It started last Thursday morning. I got an email at around 8:30 am from the receptionist stating that my appointment had been cancelled and that I would need to call the office to schedule an appointment. This was odd, because usually my therapist always tells me in advance or as soon as she can when something comes up, and I get an email from her and not the office. But this time, I called the office and they told me they were instructed by the supervisor there to cancel all of her future appointments with all of her clients. The receptionist said no one told her why, but said to call back later and she would try to give me some info, because I insisted that I wanted to see the same therapist and would wait if she was on leave.

Later that day, I called the receptionist to see if she had an update on the situation.
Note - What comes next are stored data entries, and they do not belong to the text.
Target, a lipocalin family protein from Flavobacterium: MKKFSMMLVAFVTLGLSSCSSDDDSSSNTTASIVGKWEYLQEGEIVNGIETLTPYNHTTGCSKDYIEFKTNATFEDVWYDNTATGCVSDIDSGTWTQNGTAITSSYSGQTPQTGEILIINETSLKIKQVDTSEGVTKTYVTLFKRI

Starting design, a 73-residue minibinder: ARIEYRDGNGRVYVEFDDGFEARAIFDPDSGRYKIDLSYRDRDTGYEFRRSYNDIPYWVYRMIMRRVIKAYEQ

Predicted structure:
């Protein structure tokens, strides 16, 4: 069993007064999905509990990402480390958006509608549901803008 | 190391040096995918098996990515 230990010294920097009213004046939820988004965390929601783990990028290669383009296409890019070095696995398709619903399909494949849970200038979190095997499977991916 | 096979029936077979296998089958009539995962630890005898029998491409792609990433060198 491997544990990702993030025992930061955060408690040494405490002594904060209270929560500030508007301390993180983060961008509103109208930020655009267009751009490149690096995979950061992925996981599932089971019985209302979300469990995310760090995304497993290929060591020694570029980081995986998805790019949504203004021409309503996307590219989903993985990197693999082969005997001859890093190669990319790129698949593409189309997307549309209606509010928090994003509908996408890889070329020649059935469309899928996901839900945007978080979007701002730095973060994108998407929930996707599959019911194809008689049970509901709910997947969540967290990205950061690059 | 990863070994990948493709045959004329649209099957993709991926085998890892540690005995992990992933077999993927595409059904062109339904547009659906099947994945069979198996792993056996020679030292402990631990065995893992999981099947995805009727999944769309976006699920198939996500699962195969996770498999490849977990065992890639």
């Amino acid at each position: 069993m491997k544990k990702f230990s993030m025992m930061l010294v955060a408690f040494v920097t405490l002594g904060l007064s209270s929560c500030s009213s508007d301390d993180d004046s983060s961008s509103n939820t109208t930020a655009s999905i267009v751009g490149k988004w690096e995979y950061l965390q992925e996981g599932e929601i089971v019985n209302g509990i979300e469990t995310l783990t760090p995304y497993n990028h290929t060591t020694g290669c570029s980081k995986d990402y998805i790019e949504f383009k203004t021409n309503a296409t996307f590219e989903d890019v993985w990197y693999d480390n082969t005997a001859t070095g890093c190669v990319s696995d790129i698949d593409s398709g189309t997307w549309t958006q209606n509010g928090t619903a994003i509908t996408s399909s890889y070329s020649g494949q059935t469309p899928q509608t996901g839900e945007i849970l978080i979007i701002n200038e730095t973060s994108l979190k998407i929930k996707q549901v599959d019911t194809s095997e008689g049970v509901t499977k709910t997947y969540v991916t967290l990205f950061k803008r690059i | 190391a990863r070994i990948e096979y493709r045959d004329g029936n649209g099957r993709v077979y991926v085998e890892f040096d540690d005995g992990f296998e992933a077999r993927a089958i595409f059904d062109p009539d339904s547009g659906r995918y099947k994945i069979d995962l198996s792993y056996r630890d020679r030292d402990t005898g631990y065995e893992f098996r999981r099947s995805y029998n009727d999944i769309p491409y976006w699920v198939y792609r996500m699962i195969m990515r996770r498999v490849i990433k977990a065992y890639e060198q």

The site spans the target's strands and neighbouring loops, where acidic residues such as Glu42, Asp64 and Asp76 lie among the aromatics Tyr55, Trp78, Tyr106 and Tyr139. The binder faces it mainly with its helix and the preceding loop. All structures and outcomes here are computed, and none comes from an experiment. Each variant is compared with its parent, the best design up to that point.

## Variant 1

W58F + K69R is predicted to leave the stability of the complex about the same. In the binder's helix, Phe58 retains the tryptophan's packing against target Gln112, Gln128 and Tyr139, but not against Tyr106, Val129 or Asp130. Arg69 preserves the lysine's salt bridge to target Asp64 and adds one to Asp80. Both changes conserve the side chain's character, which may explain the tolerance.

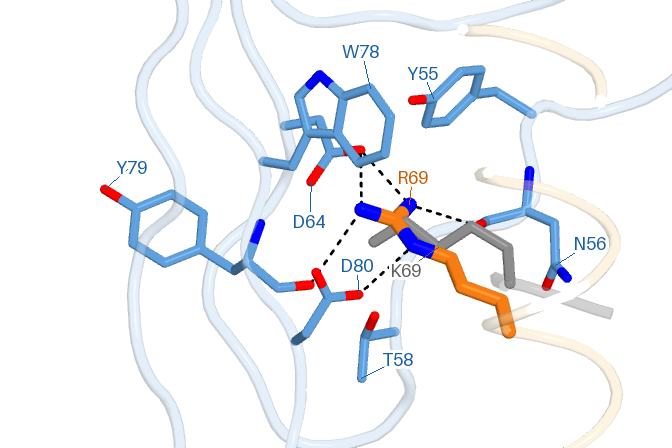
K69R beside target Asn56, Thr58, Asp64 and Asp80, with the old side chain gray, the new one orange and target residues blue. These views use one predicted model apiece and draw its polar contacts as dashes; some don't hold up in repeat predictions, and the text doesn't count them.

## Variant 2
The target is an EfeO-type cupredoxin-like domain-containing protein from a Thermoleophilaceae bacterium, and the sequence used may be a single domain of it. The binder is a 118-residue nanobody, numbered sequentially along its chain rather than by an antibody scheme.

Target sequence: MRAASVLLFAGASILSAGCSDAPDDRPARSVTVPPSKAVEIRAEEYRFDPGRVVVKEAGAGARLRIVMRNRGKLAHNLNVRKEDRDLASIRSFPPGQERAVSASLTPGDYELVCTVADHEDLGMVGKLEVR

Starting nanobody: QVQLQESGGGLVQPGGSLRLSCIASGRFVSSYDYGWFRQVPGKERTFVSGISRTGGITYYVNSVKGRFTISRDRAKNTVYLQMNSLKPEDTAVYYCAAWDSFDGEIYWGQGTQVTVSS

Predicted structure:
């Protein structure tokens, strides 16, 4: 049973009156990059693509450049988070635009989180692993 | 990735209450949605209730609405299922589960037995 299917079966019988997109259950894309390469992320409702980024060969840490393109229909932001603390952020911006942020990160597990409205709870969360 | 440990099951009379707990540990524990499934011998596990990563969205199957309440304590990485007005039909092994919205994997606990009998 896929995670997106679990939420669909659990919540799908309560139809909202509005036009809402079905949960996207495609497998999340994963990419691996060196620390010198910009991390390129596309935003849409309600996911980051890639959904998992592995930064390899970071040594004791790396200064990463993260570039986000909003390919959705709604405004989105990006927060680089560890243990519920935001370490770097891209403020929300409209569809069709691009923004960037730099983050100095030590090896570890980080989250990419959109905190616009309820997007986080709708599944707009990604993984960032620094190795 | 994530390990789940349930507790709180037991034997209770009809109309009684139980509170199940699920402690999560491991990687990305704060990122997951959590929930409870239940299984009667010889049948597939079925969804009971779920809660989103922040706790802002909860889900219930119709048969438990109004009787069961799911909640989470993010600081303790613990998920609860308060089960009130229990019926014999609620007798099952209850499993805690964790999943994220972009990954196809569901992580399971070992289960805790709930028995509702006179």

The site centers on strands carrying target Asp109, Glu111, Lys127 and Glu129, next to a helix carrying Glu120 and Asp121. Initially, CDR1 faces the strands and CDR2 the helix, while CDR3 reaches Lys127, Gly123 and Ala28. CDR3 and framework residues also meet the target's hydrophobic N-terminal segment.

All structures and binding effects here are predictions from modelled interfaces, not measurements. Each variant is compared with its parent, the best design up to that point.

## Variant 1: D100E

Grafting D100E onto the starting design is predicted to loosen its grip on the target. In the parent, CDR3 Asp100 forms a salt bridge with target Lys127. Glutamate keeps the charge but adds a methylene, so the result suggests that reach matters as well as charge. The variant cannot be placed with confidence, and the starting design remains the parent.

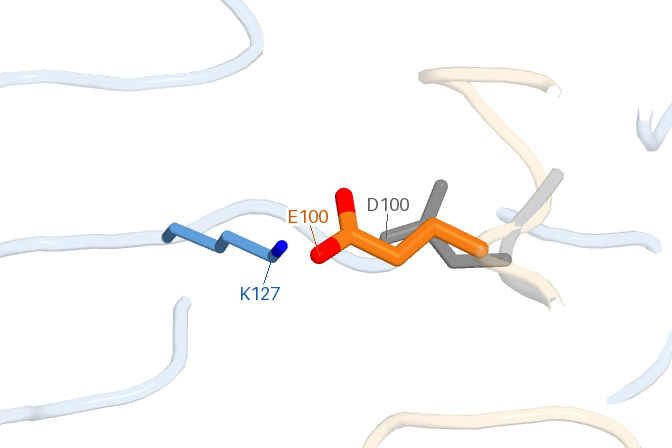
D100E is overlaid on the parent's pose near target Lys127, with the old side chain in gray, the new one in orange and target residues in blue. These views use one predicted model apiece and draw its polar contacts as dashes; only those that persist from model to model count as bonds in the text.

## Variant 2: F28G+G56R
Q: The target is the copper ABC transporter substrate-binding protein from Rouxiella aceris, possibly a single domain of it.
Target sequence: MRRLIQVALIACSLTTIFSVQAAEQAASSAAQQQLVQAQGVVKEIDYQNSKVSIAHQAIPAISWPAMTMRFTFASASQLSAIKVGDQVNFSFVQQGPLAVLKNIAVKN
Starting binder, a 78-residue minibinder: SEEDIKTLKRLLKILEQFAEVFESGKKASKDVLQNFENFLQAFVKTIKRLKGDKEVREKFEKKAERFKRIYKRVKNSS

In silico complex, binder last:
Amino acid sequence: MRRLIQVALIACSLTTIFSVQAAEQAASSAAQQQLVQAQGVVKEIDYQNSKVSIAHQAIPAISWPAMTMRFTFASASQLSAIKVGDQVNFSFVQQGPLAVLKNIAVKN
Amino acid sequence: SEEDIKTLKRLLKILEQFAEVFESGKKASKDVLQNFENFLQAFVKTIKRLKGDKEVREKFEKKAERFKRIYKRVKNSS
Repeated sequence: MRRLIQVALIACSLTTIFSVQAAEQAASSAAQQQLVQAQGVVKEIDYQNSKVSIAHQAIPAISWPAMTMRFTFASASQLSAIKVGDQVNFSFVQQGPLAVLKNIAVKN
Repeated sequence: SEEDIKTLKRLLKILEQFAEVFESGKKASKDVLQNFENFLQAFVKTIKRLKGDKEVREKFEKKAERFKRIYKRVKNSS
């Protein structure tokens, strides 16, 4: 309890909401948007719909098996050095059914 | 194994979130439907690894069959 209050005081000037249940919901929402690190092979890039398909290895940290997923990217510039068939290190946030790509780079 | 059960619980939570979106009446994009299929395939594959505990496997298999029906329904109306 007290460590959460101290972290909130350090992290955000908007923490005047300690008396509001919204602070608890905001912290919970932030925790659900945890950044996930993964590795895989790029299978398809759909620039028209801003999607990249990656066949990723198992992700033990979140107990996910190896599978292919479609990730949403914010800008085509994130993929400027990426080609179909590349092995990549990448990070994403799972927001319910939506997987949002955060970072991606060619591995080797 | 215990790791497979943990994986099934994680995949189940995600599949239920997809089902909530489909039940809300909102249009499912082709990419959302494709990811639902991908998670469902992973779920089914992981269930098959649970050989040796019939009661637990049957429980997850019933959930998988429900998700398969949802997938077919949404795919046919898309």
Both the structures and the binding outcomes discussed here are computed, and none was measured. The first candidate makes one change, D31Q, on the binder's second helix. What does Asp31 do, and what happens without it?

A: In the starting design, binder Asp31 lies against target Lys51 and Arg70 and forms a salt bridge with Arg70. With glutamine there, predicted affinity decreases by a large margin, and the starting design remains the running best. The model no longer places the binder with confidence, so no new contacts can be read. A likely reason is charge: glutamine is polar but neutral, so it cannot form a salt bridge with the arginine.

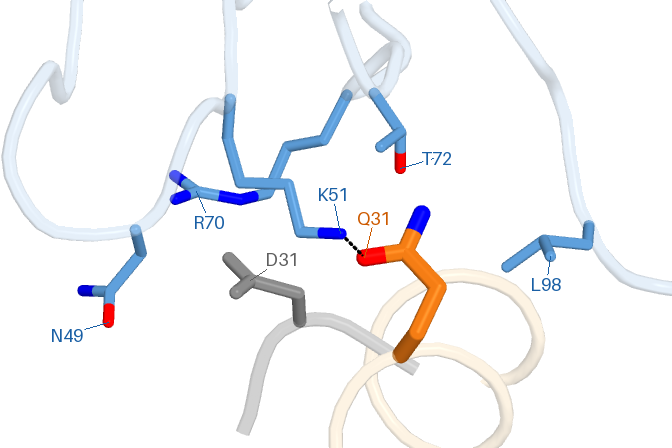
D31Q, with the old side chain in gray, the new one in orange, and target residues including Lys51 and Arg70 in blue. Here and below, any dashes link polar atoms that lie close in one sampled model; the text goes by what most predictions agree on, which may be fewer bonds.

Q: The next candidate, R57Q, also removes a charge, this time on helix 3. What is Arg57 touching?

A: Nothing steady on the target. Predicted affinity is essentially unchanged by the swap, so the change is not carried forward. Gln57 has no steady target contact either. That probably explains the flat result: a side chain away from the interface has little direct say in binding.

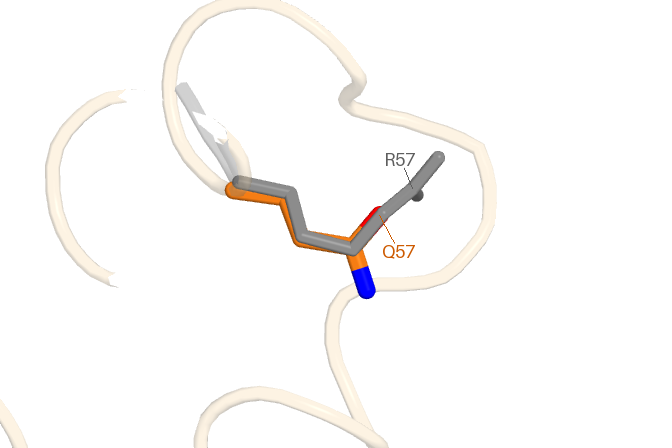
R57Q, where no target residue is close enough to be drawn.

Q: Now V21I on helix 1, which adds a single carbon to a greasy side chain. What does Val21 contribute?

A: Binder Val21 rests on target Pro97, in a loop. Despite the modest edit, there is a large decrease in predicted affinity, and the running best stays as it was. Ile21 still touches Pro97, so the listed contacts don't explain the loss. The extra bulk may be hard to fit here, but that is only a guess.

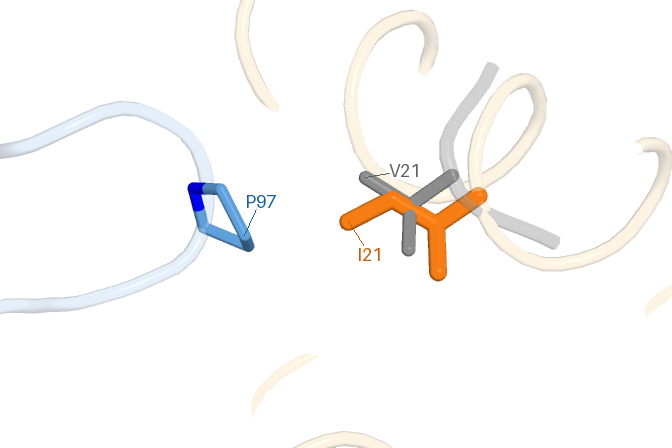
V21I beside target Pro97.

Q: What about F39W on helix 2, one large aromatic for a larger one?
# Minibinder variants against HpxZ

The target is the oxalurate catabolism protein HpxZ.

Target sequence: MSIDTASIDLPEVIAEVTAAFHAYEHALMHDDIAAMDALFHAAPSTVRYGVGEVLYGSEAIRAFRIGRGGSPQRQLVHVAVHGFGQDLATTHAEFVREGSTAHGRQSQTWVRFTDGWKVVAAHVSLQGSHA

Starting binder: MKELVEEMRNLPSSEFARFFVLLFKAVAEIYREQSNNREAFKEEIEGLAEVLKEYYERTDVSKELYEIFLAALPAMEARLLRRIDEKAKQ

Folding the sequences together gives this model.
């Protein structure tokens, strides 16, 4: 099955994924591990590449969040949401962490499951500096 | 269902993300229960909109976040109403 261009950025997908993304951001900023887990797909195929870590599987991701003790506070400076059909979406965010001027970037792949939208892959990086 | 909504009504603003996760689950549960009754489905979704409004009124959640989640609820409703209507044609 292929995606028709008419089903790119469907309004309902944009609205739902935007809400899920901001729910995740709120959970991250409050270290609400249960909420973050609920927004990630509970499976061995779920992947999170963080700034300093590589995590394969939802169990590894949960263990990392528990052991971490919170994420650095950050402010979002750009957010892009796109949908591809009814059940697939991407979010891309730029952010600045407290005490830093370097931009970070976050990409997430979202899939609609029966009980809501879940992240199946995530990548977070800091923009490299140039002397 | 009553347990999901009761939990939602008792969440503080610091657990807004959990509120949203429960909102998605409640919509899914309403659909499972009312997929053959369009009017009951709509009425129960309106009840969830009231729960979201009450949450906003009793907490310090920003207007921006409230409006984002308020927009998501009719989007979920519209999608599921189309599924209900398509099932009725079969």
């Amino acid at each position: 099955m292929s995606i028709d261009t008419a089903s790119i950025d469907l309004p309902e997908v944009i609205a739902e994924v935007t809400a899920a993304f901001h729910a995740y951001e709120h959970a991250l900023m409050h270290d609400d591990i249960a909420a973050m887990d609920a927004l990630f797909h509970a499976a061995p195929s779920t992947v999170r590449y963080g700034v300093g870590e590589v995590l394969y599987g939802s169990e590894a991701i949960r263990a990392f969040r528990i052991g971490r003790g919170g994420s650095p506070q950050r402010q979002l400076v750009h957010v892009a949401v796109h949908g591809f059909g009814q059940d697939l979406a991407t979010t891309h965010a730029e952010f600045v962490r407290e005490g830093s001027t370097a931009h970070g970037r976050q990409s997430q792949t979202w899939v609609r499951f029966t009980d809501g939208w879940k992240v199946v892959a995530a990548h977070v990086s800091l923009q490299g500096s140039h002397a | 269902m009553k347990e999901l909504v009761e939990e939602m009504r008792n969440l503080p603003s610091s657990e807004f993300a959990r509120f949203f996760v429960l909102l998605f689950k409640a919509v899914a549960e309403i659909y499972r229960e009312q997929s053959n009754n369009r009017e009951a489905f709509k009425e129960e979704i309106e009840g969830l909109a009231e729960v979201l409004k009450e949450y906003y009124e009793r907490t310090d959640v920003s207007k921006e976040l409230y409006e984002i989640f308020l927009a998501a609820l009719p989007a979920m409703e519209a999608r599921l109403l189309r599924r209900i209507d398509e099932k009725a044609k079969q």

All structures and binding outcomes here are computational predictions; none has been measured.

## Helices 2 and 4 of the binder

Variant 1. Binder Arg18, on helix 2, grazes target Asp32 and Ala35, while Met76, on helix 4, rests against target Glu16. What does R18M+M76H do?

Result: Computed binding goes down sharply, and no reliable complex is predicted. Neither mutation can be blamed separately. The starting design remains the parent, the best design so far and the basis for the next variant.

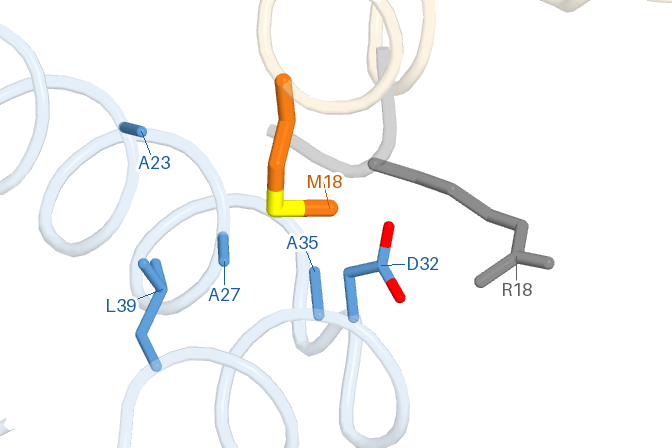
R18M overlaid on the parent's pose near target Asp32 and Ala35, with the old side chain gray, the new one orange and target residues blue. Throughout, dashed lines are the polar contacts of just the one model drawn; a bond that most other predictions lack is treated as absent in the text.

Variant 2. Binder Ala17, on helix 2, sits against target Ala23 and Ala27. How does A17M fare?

She said she texted my therapist who told her that she was on extended leave for a ''personal matter'' that was ''unavoidable''. The receptionist told me that she could go ahead and schedule me with a different therapist there since they didn't know when my therapist would be returning to the office. I said I would wait, but the receptionist insisted she would reschedule. I called the following morning to tell her I had given it some thought and to cancel the appointment with the new therapist, and that I would be willing to wait as long as needed for my therapist to return to work since I have been seeing her so' long and since we work so well together. The receptionist then said ''we don't think she's coming back''. I said, "how would you know she isn't coming back if she's on leave"? Then she said "we just don't think she will be coming back." She said my therapist no longer had access to company email account so I couldn't contact her for a termination session of any kind, and when I asked if she could reach out to her on my behalf to see where she will be practicing, the receptionist said no.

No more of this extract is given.